Ich habe eine Liste mit Büchern, die ich vielleicht rezensieren möchte. Taberna Libraria stand sehr weit oben und das eigentlich aus einem positiven Grund. Als ich das Buch vor einigen Jahren das erste Mal gelesen hatte, war ich begeistert. Wegen der langen Zeit zwischen dem ersten Lesen und der Rezension las ich es nochmal. Und ich war nicht mehr so begeistert. Es gibt immer noch gute Aspekte an diesem Buch, aber dieses Mal wogen die negativen irgendwie schwerer.

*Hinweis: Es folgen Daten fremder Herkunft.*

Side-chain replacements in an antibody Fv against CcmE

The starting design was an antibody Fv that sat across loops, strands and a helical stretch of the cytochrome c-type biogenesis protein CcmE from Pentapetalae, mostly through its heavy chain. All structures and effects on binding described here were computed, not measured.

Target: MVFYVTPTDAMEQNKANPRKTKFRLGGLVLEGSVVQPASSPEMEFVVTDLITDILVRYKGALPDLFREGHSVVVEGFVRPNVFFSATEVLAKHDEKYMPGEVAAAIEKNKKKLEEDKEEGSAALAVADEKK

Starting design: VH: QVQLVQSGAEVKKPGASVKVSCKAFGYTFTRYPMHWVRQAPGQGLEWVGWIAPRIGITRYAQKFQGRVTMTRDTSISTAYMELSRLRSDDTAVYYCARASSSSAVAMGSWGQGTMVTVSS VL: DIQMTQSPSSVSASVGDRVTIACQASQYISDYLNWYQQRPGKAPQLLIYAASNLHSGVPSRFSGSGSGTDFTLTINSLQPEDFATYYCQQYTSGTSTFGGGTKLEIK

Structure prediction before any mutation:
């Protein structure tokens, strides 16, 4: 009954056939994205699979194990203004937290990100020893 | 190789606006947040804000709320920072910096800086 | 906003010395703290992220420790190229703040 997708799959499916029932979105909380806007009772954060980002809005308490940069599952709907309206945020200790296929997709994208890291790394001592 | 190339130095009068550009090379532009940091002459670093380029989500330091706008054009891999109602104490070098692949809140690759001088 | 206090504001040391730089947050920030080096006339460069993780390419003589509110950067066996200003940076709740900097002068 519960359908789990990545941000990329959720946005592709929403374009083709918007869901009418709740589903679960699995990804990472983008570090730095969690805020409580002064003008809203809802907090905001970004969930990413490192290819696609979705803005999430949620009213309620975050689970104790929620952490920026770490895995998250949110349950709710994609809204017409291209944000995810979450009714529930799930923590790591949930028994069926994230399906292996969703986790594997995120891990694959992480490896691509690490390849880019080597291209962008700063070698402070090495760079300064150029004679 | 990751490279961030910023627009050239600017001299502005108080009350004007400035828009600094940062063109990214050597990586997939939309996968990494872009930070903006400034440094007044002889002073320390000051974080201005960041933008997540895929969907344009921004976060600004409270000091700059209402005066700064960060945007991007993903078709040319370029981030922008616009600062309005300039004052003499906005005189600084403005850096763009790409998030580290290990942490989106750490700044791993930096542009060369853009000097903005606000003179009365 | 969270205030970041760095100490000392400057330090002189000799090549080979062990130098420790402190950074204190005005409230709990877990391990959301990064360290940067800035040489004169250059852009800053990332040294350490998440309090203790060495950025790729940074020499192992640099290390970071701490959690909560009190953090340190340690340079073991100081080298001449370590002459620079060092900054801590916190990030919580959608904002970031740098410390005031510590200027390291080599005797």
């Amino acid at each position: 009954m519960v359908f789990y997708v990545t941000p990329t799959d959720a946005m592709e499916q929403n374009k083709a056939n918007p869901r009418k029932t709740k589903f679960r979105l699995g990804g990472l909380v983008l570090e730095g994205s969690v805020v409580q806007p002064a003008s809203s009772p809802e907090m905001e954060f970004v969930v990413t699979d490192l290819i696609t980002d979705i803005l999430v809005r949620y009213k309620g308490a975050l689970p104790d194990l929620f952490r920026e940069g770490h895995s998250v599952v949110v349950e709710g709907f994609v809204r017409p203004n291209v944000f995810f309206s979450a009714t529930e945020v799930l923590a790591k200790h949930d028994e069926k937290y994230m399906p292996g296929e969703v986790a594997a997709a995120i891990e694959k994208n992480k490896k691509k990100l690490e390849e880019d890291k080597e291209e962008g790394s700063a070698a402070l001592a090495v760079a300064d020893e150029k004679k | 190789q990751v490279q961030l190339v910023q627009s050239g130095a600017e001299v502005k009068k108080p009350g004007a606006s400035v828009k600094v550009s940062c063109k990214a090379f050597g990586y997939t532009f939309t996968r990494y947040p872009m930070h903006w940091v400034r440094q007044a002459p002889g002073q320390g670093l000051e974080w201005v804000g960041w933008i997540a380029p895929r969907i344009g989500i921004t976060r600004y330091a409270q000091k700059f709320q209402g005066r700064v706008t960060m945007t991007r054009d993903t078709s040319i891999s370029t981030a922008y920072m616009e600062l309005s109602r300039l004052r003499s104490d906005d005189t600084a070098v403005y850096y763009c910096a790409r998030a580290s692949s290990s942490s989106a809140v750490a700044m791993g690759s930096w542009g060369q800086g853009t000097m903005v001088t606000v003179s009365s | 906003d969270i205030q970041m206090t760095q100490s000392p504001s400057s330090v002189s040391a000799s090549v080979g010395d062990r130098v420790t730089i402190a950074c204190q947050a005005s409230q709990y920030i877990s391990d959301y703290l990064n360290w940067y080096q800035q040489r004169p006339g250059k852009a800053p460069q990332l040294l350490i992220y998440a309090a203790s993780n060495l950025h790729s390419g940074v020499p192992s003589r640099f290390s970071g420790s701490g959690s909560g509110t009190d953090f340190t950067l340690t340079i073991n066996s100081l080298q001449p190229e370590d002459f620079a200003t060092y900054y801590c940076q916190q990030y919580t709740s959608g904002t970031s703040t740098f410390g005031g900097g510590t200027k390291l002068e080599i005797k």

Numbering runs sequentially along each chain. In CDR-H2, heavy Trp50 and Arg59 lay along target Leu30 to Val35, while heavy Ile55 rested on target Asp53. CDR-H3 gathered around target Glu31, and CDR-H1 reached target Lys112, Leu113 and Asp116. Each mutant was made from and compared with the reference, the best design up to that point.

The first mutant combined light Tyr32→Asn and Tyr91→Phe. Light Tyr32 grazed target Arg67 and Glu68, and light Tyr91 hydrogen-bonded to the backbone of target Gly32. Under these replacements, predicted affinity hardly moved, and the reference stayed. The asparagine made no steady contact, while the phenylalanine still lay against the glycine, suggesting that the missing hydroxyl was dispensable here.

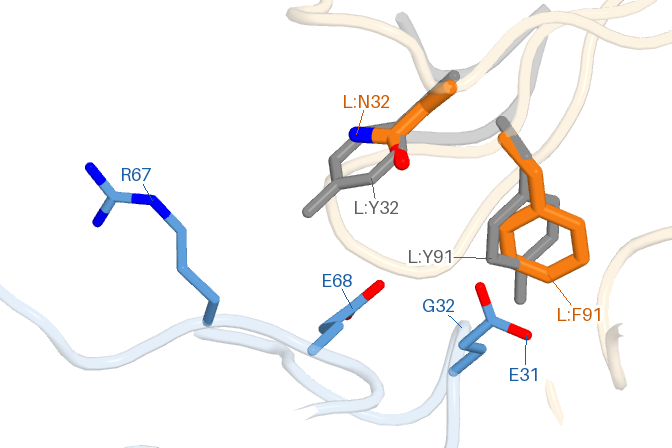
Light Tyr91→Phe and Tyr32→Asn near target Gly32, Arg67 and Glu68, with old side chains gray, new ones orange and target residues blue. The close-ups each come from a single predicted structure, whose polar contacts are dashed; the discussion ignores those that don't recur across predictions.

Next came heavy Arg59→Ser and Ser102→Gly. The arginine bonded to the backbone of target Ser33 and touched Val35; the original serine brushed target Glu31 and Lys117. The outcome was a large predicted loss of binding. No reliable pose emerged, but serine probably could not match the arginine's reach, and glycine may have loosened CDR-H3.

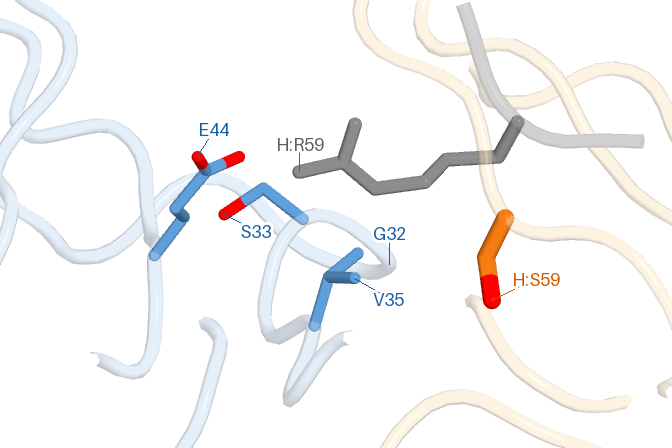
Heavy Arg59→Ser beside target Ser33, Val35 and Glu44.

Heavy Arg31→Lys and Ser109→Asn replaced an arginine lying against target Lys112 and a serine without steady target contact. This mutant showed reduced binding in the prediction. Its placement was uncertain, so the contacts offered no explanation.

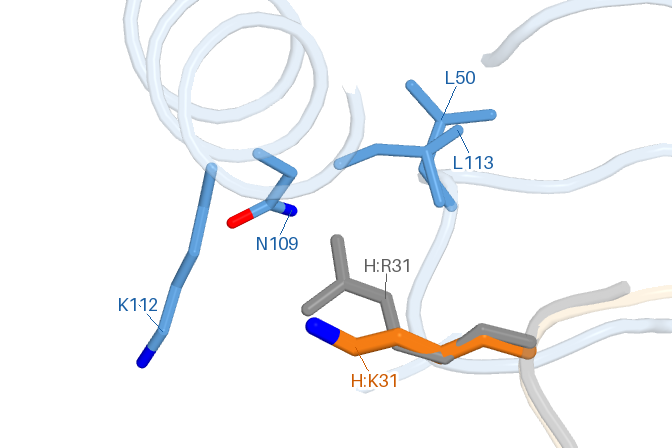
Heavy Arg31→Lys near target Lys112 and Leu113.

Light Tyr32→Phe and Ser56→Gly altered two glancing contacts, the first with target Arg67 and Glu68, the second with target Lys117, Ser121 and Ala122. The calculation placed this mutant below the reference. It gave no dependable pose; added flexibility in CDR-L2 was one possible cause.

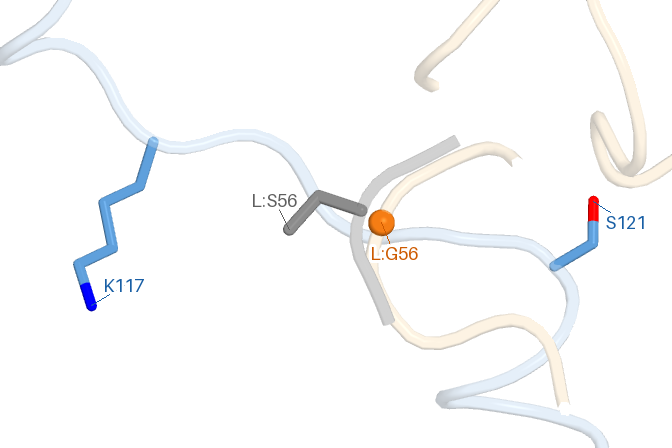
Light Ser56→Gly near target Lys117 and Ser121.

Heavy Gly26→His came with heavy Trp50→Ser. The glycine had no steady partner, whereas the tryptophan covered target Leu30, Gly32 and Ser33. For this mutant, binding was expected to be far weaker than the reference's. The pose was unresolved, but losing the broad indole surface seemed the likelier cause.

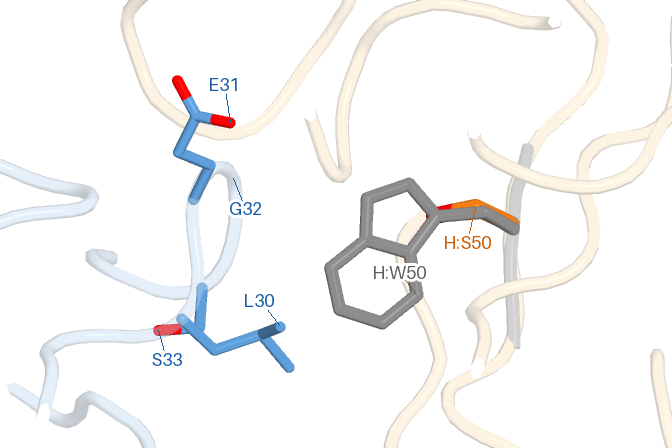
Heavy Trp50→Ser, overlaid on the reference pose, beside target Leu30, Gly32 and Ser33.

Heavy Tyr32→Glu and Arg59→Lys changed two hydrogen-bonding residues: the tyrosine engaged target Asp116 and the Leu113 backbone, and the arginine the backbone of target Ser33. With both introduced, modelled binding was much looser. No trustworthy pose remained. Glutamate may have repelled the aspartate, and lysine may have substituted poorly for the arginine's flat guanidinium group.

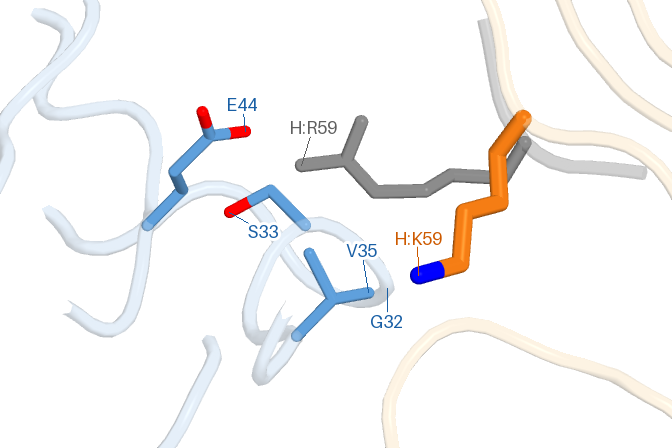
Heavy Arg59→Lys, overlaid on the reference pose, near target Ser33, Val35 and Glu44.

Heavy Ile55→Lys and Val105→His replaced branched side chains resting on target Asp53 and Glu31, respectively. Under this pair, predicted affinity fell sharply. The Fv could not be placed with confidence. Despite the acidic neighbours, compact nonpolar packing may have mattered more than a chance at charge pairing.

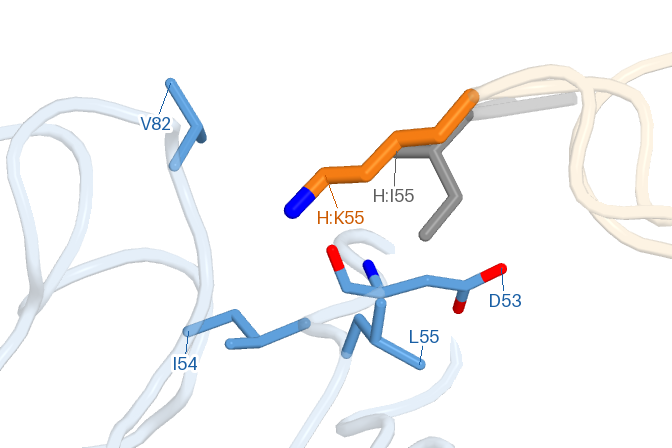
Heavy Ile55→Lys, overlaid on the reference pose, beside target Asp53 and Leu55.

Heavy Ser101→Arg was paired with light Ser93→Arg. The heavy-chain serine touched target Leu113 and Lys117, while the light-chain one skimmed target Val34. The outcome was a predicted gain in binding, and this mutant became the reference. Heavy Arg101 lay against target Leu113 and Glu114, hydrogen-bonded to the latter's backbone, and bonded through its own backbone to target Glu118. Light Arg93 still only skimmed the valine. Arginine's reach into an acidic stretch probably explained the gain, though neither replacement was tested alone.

In „Taberna Libraria – Die magische Schriftrolle“ geht es um zwei Freundinnen, die sich ihren Traum vom eigenen Buchladen in einem kleinen Dorf, von dem sie noch nie etwas gehört hatten, erfüllen. Dieser Buchladen stellt sich dann als Portal zwischen unserer und einer Parallelwelt heraus und die beiden werden eine Art Wächter. Schließlich machen sie sich auf die Suche nach den verschwundenen Büchern eines Magiers. Das Buch ist der erste Band einer Reihe, was leider auf dem Cover, sowie im Buch nirgends erwähnt wird – bis auf den Cliffhanger am Ende.

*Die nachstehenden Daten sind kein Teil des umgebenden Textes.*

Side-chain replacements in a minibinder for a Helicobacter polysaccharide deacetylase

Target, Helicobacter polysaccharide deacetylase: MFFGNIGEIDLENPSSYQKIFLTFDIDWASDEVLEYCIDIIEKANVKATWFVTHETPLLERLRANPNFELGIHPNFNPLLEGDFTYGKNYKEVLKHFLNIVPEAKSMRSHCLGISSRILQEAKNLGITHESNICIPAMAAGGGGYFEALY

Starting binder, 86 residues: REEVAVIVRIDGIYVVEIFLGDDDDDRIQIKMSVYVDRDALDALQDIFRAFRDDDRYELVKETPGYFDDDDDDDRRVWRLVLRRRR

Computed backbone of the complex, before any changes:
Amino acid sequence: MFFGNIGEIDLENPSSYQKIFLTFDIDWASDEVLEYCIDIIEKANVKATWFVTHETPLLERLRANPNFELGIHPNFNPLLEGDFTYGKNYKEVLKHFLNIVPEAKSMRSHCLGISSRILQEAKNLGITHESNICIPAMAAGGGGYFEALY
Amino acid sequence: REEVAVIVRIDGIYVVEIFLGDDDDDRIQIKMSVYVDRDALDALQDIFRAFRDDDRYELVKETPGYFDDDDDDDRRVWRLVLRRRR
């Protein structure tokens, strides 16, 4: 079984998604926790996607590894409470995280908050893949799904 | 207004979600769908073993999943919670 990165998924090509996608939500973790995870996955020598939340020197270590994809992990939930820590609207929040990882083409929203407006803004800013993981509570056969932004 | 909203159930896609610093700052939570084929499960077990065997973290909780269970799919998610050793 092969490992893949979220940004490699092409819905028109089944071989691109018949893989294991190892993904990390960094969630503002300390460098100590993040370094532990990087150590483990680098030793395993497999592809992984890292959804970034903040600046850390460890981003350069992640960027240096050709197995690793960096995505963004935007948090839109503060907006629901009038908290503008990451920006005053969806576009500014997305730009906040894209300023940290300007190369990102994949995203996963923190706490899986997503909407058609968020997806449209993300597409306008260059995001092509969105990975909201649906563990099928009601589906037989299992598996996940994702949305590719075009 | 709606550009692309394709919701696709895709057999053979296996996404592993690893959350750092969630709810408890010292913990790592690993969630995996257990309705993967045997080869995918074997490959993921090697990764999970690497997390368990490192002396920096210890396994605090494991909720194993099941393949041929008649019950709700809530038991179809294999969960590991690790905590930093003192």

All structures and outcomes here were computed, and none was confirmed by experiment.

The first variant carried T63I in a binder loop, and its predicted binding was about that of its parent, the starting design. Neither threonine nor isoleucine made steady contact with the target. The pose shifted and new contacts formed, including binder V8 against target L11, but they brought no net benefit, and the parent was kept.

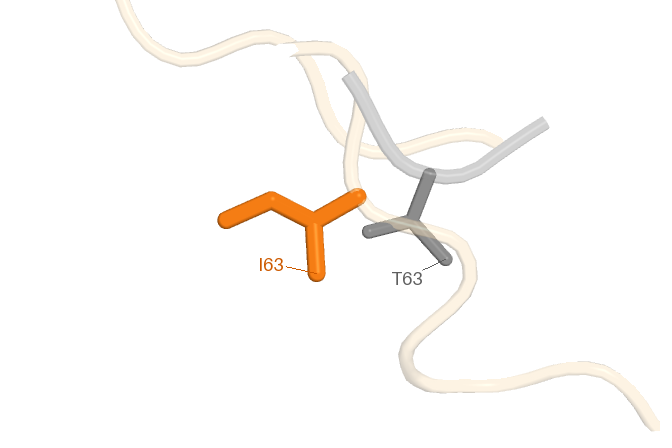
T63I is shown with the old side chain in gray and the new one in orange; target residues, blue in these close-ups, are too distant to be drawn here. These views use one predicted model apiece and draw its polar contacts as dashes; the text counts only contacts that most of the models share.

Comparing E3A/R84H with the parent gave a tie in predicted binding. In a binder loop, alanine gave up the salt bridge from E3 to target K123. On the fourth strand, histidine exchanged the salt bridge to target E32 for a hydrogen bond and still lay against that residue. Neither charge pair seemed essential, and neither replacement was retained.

Ich habe dieses Buch damals gekauft, weil ich mich bei Büchern die von Bibliotheken, oder Buchläden, oder einfach nur Büchern handeln wirklich nicht zurückhalten kann. (Noch weniger als bei anderen Büchern.) Die Aussicht auf einen magischen Buchladen hat meine Finger ganz kribbelig gemacht. Und auch beim zweiten Lesen mochte ich diesen Teil der Geschichte noch sehr gerne. Die Buchhandlung in unserer Welt genauso wie ihr magisches Pendant in der Parallelwelt.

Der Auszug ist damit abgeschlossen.